Experimental demonstration of complete 180 degree reversal of magnetization in isolated Co-nanomagnets on a PMN-PT substrate with voltage generated strain

TL;DR

This study demonstrates a method to achieve complete 180-degree magnetization reversal in Co-nanomagnets using sequential voltage-induced strains, paving the way for energy-efficient straintronic memory devices.

Contribution

We experimentally show full 180-degree magnetization switching in nanomagnets via sequential, non-collinear stress application, overcoming previous limitations of partial rotation.

Findings

Achieved complete 180-degree magnetization reversal at room temperature.
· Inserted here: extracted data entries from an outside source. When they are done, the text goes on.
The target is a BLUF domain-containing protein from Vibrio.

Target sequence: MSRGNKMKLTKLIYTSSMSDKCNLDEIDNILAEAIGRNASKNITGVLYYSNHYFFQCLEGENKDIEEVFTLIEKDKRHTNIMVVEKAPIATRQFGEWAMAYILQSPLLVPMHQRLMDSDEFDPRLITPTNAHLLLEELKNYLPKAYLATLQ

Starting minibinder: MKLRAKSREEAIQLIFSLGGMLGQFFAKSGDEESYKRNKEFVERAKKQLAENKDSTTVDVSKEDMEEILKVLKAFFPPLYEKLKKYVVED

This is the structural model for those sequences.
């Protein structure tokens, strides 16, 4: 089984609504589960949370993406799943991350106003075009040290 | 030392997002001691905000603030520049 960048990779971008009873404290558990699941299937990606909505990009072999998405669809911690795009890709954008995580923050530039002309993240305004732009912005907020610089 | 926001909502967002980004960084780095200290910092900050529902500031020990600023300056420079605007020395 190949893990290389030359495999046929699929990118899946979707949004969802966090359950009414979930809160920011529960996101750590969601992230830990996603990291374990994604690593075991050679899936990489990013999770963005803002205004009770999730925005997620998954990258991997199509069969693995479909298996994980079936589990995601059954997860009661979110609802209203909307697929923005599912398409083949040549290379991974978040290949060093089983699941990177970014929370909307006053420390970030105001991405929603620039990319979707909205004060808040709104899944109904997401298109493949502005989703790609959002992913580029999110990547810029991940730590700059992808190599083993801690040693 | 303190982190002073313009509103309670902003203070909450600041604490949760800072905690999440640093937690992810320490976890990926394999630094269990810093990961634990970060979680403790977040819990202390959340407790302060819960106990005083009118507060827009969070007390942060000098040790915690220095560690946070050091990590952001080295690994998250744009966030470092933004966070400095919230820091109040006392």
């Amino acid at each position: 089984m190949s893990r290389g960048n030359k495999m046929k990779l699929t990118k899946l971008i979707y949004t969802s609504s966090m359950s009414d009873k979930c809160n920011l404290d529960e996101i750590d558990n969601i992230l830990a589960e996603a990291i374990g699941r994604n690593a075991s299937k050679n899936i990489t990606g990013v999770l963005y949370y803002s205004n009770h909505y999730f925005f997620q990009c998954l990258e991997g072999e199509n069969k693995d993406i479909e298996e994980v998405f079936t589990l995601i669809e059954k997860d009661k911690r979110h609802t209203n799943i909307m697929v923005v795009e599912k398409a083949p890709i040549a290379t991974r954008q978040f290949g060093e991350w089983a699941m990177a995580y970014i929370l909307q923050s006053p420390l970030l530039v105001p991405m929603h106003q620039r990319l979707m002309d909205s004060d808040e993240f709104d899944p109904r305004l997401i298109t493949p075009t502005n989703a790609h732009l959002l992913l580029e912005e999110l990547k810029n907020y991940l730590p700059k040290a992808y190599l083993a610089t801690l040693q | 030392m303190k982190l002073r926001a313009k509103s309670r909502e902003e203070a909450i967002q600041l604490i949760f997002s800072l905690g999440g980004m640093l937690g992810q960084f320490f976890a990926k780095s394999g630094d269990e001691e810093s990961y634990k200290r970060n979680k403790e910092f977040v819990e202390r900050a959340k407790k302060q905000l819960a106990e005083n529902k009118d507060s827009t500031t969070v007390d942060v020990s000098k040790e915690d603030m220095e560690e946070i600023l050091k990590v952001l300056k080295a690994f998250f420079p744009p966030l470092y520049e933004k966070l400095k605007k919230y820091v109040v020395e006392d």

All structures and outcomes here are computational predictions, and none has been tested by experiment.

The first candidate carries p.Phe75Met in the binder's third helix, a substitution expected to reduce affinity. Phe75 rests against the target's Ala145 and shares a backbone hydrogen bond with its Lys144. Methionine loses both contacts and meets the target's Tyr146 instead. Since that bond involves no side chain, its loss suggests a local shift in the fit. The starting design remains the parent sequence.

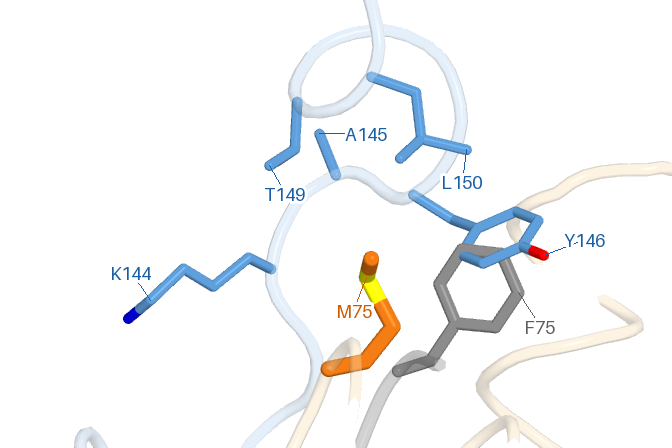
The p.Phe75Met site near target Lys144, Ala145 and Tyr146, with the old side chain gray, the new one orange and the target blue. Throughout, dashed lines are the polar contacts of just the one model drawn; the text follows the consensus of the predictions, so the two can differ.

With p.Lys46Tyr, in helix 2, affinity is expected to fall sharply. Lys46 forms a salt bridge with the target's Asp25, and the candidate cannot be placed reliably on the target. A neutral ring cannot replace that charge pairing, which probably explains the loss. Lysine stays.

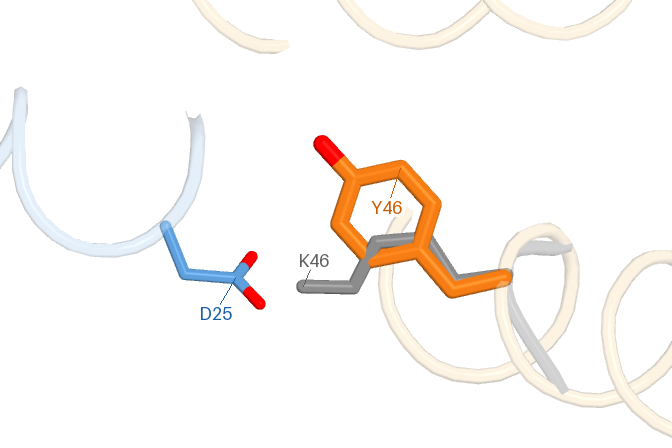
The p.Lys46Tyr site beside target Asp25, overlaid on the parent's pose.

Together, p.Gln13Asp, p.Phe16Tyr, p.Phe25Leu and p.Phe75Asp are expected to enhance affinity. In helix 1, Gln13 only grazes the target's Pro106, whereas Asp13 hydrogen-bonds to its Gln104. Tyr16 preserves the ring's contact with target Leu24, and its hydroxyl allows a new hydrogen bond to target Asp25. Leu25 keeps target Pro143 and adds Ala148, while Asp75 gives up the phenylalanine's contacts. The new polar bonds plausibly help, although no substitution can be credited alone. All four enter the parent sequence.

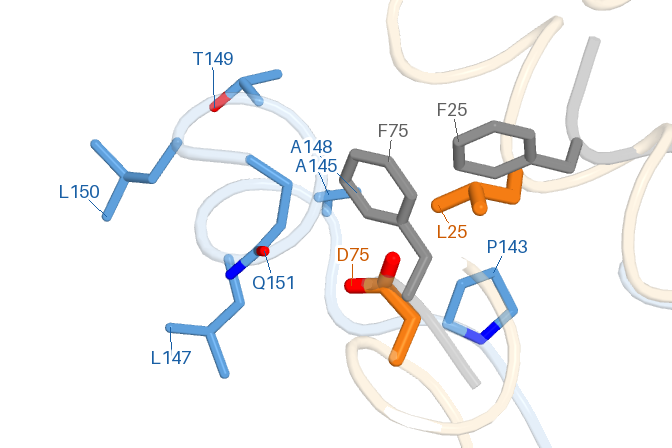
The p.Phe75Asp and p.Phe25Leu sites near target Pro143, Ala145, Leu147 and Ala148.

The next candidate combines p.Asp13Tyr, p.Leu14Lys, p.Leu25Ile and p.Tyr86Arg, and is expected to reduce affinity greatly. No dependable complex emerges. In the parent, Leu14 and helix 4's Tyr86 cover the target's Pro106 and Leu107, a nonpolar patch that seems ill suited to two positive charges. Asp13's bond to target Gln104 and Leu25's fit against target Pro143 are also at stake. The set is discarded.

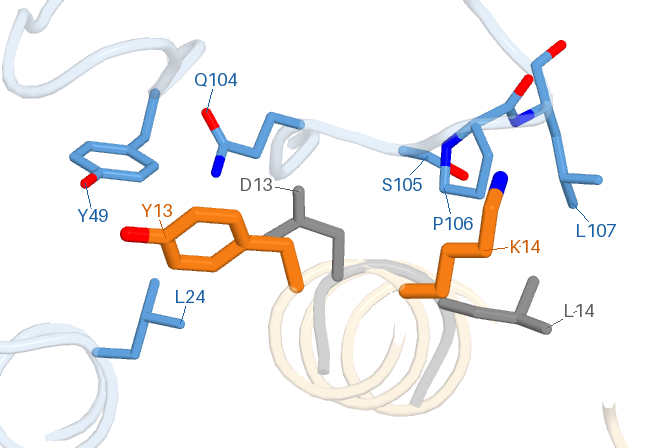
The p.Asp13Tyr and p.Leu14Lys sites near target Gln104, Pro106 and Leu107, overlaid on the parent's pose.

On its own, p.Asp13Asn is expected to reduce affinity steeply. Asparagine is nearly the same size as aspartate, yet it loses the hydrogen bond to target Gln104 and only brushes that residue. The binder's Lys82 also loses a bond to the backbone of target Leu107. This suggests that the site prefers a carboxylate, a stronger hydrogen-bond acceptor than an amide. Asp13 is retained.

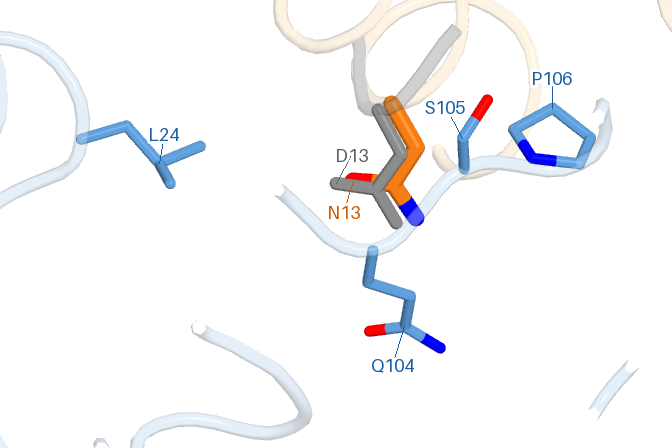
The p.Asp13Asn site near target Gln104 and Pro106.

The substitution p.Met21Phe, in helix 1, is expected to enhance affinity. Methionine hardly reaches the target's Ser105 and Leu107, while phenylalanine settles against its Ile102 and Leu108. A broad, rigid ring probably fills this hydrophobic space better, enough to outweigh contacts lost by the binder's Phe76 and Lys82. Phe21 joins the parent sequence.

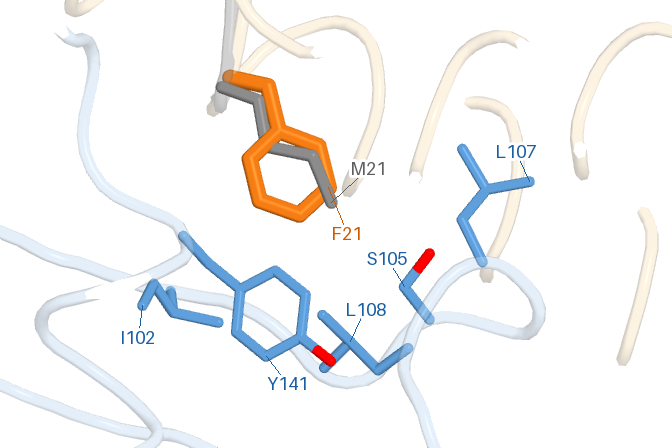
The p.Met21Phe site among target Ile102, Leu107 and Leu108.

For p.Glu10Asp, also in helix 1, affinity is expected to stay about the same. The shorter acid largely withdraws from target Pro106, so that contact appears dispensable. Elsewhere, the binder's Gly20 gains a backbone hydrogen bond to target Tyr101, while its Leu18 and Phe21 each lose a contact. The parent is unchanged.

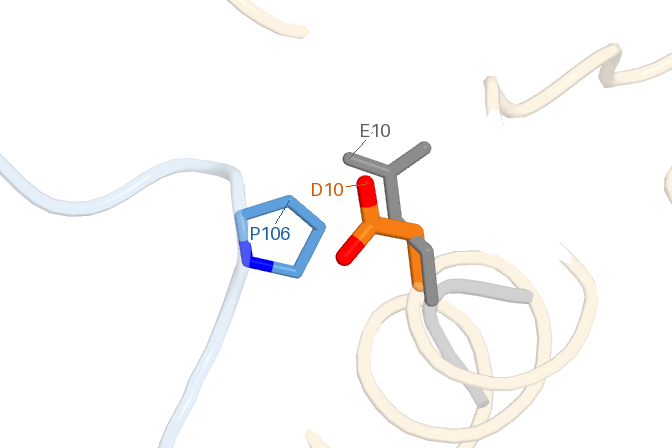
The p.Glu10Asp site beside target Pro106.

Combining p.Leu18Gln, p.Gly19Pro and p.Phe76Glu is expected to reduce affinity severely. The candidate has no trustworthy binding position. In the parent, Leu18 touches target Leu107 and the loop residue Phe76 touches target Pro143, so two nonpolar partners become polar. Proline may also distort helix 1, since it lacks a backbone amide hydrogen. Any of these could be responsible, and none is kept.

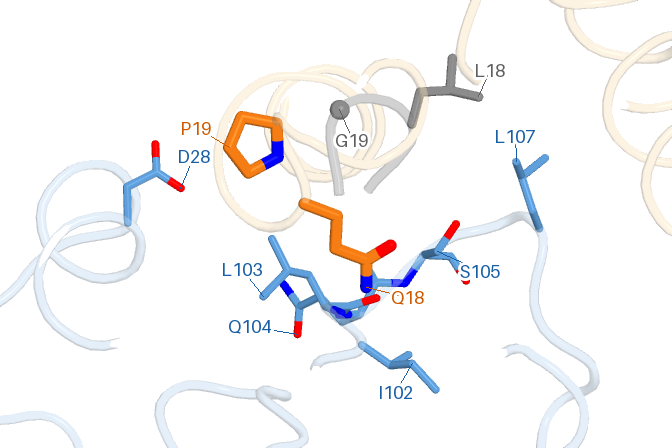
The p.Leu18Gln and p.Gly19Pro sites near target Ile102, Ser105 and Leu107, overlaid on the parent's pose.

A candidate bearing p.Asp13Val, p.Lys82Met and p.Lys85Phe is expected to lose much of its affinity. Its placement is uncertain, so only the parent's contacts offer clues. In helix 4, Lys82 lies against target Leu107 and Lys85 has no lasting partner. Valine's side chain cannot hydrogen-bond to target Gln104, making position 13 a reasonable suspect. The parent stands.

Validated stress-induced switching with finite element and micromagnetic simulations.

Demonstrated potential for low-energy non-volatile memory applications.

Abstract

Rotating the magnetization of a shape anisotropic magnetostrictive nanomagnet with voltage-generated stress/strain dissipates much less energy than most other magnetization rotation schemes, but its application to writing bits in non-volatile magnetic memory has been hindered by the fundamental inability of stress/strain to rotate magnetization by full 180 degrees. Normally, stress/strain can rotate the magnetization of a shape anisotropic elliptical nanomagnet by only up to 90 degrees, resulting in incomplete magnetization reversal. Recently, we predicted that applying uniaxial stress sequentially along two different axes that are not collinear with the major or minor axis of the elliptical nanomagnet will rotate the magnetization by full 180 degrees. Here, we demonstrate this complete 180 degree rotation in elliptical Co-nanomagnets (fabricated on a piezoelectric substrate) at room temperature. The two stresses are generated by sequentially applying voltages to two pairs of shorted electrodes placed on the substrate such that the line joining the centers of the electrodes in one pair intersects the major axis of a nanomagnet at ~+30 degrees and the line joining the centers of the electrodes in the other pair intersects at ~ -30 degrees. A finite element analysis has been performed to determine the stress distribution underneath the nanomagnets when one or both pairs of electrodes are activated, and this has been approximately incorporated into a micromagnetic simulation of magnetization dynamics to confirm that the generated stress can produce the observed magnetization rotations. This result portends an extremely energy-efficient non-volatile "straintronic" memory technology predicated on writing bits in nanomagnets with electrically generated stress.